Derek accepted the flask from her, and she sagged with relief. The feeling was temporary. He stepped close enough for the energy between them to percolate against her skin, and then he slipped the soul holding cell into her coat pocket. “I’d help you on this if I could, but you’ve become pretty key to this Tess business.”

The silver and stone didn’t tug on the wool fabric or cause it to sag on one side. It didn’t need to. The tremendous weight on her chest more than accomplished that. Derek climbed on to his bike. He sat there, leather clad, with the idling engine emitting enough of a rumble to tickle her sternum, and waited. Would the back tire bottom out when she climbed on? Those two souls, the enormity of what she’d been roped in to, and the mountain of teeming fear settled inside her core had to be more than mere steel and rubber could manage.

She was bigger than her fear, though. Or at least she pretended to be. What was she going to do? Walk home? It was fifteen miles and she was wearing a ratty pair of Chucks.

Not fucking likely.





—— CHAPTER TWELVE ——

The Soul Charmer’s storefront would forever be creepy. Not that Callie had visited all that often. Derek led them through the front door this time, and the familiar stale scent of long-burning incense lodged itself in her sinuses immediately.

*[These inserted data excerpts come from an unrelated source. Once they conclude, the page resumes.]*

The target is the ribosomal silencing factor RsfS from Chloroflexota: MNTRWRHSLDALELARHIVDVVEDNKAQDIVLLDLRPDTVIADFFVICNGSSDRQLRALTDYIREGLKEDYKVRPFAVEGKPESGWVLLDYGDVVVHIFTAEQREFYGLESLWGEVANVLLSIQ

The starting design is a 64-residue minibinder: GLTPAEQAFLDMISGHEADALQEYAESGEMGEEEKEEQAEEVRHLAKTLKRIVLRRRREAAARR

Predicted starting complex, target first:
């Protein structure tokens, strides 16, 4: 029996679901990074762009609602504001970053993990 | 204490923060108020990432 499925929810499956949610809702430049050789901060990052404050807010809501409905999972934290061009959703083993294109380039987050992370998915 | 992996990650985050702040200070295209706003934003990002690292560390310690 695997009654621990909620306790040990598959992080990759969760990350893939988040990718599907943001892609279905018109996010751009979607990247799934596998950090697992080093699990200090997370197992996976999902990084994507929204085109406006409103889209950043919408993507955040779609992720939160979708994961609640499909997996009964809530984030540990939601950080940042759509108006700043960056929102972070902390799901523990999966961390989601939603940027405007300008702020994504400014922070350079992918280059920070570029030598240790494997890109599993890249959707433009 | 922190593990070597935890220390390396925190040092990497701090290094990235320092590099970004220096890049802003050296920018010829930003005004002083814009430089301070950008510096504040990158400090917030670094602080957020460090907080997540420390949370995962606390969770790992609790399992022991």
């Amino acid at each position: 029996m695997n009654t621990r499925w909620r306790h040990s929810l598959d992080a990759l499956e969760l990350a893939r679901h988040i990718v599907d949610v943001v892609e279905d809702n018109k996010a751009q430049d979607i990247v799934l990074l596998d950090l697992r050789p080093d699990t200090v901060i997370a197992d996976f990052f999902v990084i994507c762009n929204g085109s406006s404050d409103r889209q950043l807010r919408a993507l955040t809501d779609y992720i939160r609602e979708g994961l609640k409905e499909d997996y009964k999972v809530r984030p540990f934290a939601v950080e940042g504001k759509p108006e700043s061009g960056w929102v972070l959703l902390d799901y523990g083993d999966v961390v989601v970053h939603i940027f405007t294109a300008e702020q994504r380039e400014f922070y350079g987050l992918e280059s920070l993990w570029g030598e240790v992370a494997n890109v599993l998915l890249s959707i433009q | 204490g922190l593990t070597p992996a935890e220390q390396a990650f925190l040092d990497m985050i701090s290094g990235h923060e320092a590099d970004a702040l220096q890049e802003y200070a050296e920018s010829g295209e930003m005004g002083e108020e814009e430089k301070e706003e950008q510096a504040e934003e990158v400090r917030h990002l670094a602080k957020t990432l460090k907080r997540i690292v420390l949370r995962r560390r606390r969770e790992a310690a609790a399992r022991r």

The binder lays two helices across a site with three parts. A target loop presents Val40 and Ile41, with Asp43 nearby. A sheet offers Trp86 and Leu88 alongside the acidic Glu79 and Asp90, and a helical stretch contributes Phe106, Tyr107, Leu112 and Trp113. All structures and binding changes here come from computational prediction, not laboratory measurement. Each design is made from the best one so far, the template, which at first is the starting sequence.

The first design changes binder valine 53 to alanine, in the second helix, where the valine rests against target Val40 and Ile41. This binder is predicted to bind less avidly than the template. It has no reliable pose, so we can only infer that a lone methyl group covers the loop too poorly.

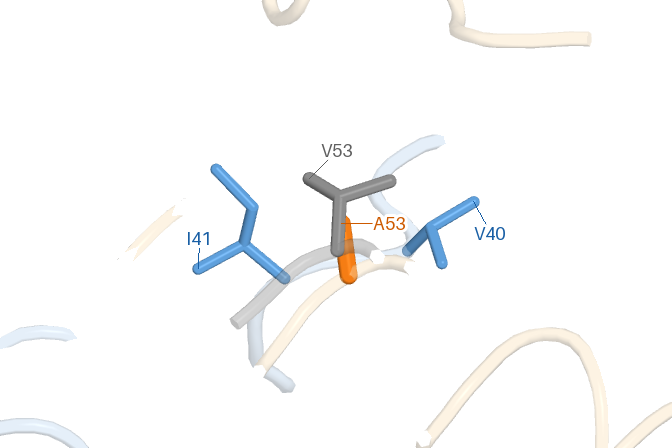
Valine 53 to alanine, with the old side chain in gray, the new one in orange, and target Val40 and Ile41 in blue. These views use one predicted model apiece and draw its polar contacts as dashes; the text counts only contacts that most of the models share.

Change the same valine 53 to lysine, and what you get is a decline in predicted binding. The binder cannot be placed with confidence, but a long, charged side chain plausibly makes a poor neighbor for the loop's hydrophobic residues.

She’d been waking in the middle of the night lately, smelling the cheap hippie shit and having to remind herself she was in her apartment and not rooted in the squishy carpet at the soul rental den.

She and Derek squelched their way across the room. What lay beneath that threadbare flooring? Rotting corpses was the best guess, if only because it’d explain the dank tinge underlying the incense.

As they bypassed the counter, the door to the building swung open behind them. The woman who bustled in rushed right to the counter in front of them. “I need a soul for tonight,” she blurted. It wasn’t clear if the proclamation was directed at Callie or Derek. Dark circles underscored her eyes. Perhaps several days without sleep had made it hard for the woman to differentiate between people. Callie wouldn’t know. As long as she got four hours, her body didn’t bitch.